(What to do): Please print, exactly, only the lines in the entries below from the line that has "Heavy Ile32→Leu next to Asp75." through the line that has "Heavy Tyr50→Leu, shown with Glu67 and Met71.". Pictures don't go in.

(Record set):
<<<<

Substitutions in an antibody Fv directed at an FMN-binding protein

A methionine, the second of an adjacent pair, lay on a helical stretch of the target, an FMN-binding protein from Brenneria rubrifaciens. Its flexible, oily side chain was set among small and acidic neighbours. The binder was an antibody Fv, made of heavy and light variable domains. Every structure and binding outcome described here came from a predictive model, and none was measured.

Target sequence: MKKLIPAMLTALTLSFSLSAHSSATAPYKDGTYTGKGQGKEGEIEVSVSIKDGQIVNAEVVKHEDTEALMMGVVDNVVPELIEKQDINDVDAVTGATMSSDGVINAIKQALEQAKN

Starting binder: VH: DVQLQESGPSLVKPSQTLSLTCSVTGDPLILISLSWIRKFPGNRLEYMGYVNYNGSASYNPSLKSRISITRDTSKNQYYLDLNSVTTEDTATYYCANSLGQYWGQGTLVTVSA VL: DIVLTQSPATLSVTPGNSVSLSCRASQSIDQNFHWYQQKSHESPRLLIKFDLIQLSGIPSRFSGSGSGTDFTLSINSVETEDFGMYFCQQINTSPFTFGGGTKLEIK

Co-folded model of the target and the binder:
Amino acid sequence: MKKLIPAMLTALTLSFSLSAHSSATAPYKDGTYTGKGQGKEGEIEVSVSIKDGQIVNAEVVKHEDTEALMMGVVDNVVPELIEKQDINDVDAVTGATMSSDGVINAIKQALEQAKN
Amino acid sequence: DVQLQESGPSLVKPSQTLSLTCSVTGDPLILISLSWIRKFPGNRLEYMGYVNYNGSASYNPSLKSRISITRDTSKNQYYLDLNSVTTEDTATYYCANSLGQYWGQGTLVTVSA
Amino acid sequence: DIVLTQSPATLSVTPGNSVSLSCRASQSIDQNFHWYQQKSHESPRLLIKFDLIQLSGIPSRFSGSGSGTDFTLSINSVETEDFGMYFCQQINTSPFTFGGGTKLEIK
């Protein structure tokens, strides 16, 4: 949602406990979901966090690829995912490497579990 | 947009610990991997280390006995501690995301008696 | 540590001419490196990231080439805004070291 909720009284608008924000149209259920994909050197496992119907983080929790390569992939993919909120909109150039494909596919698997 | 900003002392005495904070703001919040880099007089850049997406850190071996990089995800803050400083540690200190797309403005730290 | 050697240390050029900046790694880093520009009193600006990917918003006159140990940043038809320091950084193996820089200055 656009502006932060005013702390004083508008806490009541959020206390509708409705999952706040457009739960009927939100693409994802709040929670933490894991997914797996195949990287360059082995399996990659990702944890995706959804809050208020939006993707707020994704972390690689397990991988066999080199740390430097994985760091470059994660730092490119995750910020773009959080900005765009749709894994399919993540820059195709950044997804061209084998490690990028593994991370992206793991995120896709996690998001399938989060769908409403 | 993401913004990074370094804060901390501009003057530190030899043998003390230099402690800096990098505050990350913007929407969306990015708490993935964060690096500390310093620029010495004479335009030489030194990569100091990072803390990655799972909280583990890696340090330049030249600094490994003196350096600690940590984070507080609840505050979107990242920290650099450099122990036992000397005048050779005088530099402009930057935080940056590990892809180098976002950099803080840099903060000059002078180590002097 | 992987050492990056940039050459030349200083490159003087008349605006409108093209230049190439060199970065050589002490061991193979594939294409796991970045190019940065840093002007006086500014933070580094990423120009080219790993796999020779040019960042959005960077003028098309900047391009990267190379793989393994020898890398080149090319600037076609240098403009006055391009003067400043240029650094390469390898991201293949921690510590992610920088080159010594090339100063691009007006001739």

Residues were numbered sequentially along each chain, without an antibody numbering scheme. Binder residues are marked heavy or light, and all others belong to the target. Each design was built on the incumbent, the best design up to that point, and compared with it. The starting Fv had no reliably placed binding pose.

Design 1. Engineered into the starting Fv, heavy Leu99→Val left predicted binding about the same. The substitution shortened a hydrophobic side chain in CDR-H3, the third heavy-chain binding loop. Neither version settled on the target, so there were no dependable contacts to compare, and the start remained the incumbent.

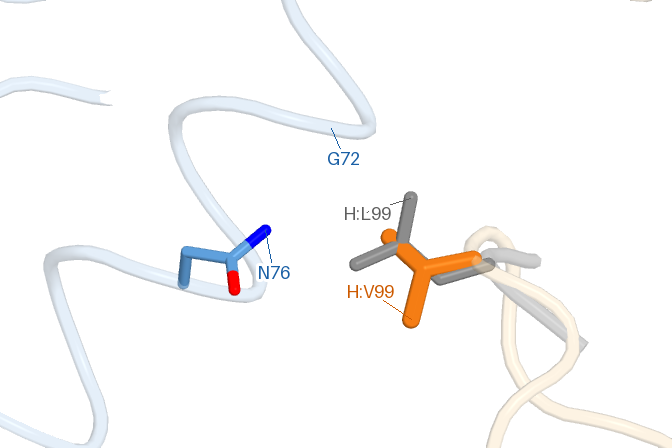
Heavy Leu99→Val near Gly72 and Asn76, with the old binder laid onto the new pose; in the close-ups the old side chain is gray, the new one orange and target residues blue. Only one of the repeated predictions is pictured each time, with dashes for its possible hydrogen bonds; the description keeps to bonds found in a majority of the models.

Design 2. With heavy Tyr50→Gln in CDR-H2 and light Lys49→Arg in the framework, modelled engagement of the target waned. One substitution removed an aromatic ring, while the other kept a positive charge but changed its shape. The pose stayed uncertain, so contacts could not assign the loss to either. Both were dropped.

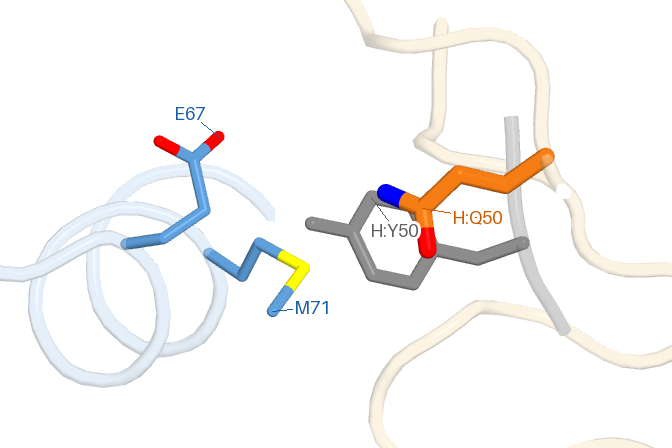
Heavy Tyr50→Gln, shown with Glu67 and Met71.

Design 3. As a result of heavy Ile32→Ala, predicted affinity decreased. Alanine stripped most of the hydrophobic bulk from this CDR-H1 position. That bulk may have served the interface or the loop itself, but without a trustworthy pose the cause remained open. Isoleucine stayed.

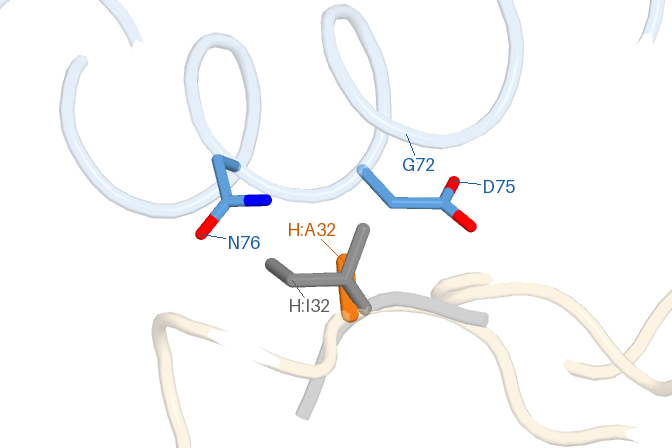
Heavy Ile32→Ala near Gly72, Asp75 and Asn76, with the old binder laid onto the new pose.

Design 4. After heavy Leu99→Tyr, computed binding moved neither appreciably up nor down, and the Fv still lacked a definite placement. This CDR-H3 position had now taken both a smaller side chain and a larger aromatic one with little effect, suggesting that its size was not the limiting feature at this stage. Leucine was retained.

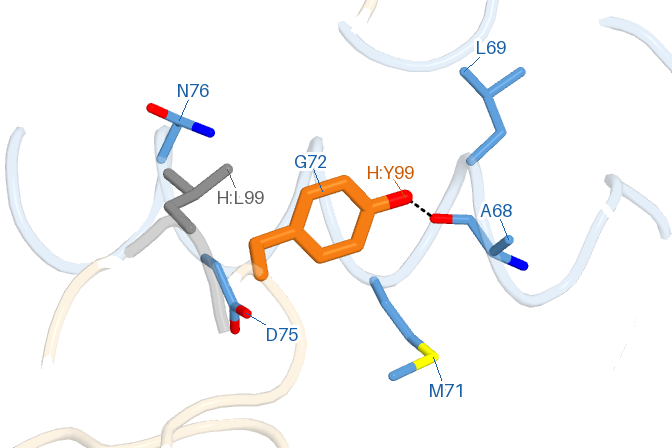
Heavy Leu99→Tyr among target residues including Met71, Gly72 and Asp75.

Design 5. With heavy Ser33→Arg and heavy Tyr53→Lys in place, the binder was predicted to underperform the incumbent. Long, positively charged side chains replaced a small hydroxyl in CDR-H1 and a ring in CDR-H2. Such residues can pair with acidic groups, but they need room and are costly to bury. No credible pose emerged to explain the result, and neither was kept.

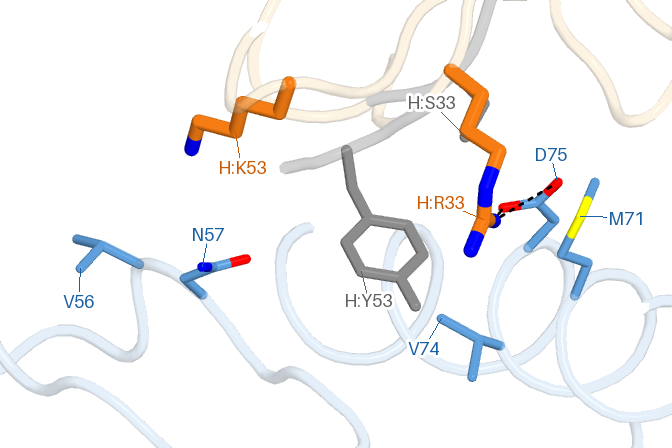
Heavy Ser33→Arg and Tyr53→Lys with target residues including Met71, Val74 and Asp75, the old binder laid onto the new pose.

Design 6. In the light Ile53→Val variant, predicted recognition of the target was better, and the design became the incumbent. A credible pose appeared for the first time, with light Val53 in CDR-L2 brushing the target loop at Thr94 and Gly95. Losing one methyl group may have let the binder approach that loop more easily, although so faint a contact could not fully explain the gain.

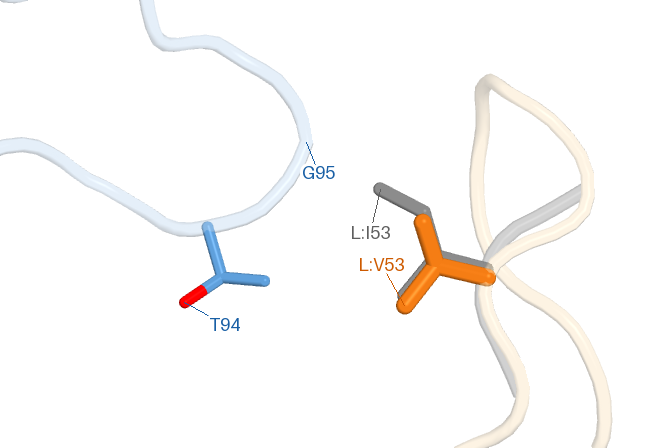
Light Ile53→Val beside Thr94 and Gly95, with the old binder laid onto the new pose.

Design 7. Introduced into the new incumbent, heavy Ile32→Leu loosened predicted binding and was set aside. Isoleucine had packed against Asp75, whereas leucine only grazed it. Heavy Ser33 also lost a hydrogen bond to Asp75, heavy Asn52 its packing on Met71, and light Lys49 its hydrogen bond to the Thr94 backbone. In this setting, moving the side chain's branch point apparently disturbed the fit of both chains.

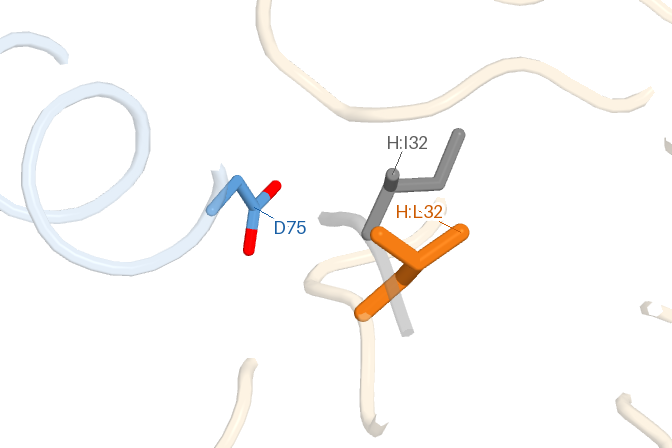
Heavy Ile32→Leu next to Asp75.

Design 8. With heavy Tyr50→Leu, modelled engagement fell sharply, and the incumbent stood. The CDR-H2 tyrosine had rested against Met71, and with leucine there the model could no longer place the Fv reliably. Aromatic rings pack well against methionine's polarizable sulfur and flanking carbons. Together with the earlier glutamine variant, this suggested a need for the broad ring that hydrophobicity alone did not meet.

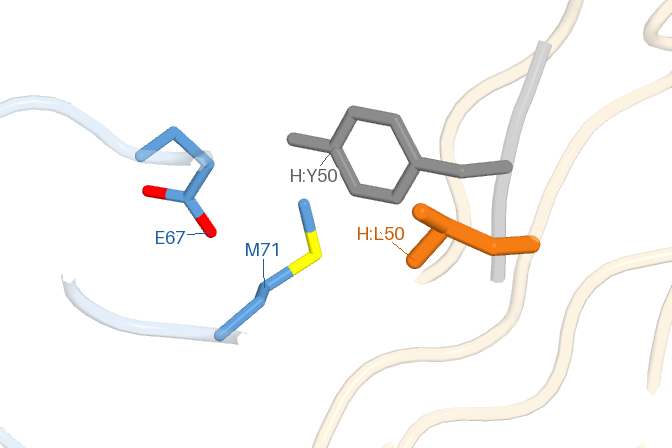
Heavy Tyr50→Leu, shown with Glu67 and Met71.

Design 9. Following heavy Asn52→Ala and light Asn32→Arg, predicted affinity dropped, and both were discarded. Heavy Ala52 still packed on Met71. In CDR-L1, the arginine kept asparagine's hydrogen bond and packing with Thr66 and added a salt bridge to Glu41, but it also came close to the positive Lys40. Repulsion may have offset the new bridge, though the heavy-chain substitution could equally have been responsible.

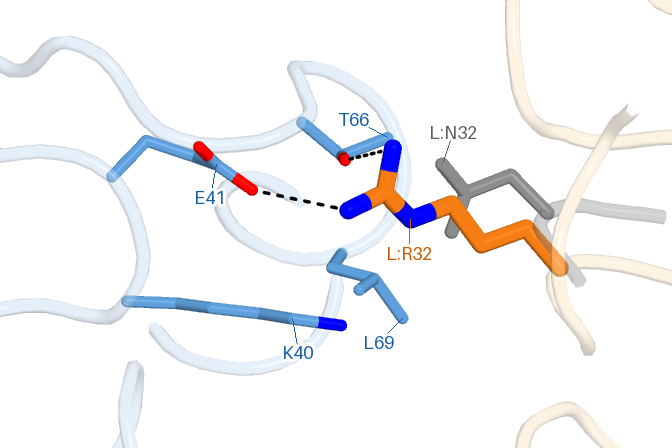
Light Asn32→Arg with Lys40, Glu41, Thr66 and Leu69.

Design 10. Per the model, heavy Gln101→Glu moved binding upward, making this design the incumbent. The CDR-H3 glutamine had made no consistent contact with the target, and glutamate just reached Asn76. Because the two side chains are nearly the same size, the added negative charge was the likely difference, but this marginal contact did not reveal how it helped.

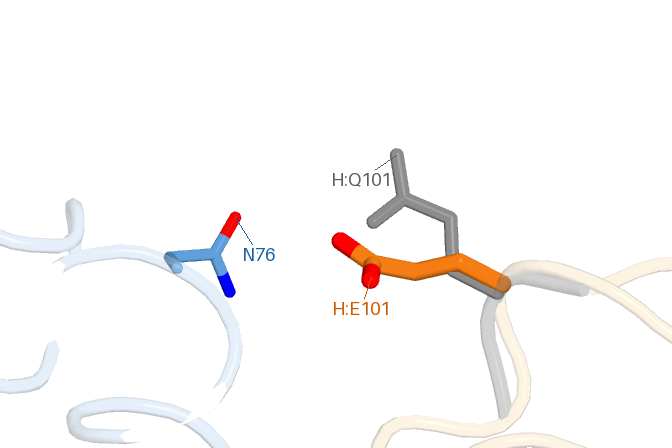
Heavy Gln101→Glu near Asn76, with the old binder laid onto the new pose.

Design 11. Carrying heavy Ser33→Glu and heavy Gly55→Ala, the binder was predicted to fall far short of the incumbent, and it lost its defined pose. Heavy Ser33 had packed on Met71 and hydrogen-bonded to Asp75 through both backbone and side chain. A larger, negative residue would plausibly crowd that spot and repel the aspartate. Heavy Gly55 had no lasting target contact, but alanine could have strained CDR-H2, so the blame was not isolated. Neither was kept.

>>>>

(Problem solution):
Heavy Ile32→Leu next to Asp75.

Design 8. With heavy Tyr50→Leu, modelled engagement fell sharply, and the incumbent stood. The CDR-H2 tyrosine had rested against Met71, and with leucine there the model could no longer place the Fv reliably. Aromatic rings pack well against methionine's polarizable sulfur and flanking carbons. Together with the earlier glutamine variant, this suggested a need for the broad ring that hydrophobicity alone did not meet.

Heavy Tyr50→Leu, shown with Glu67 and Met71.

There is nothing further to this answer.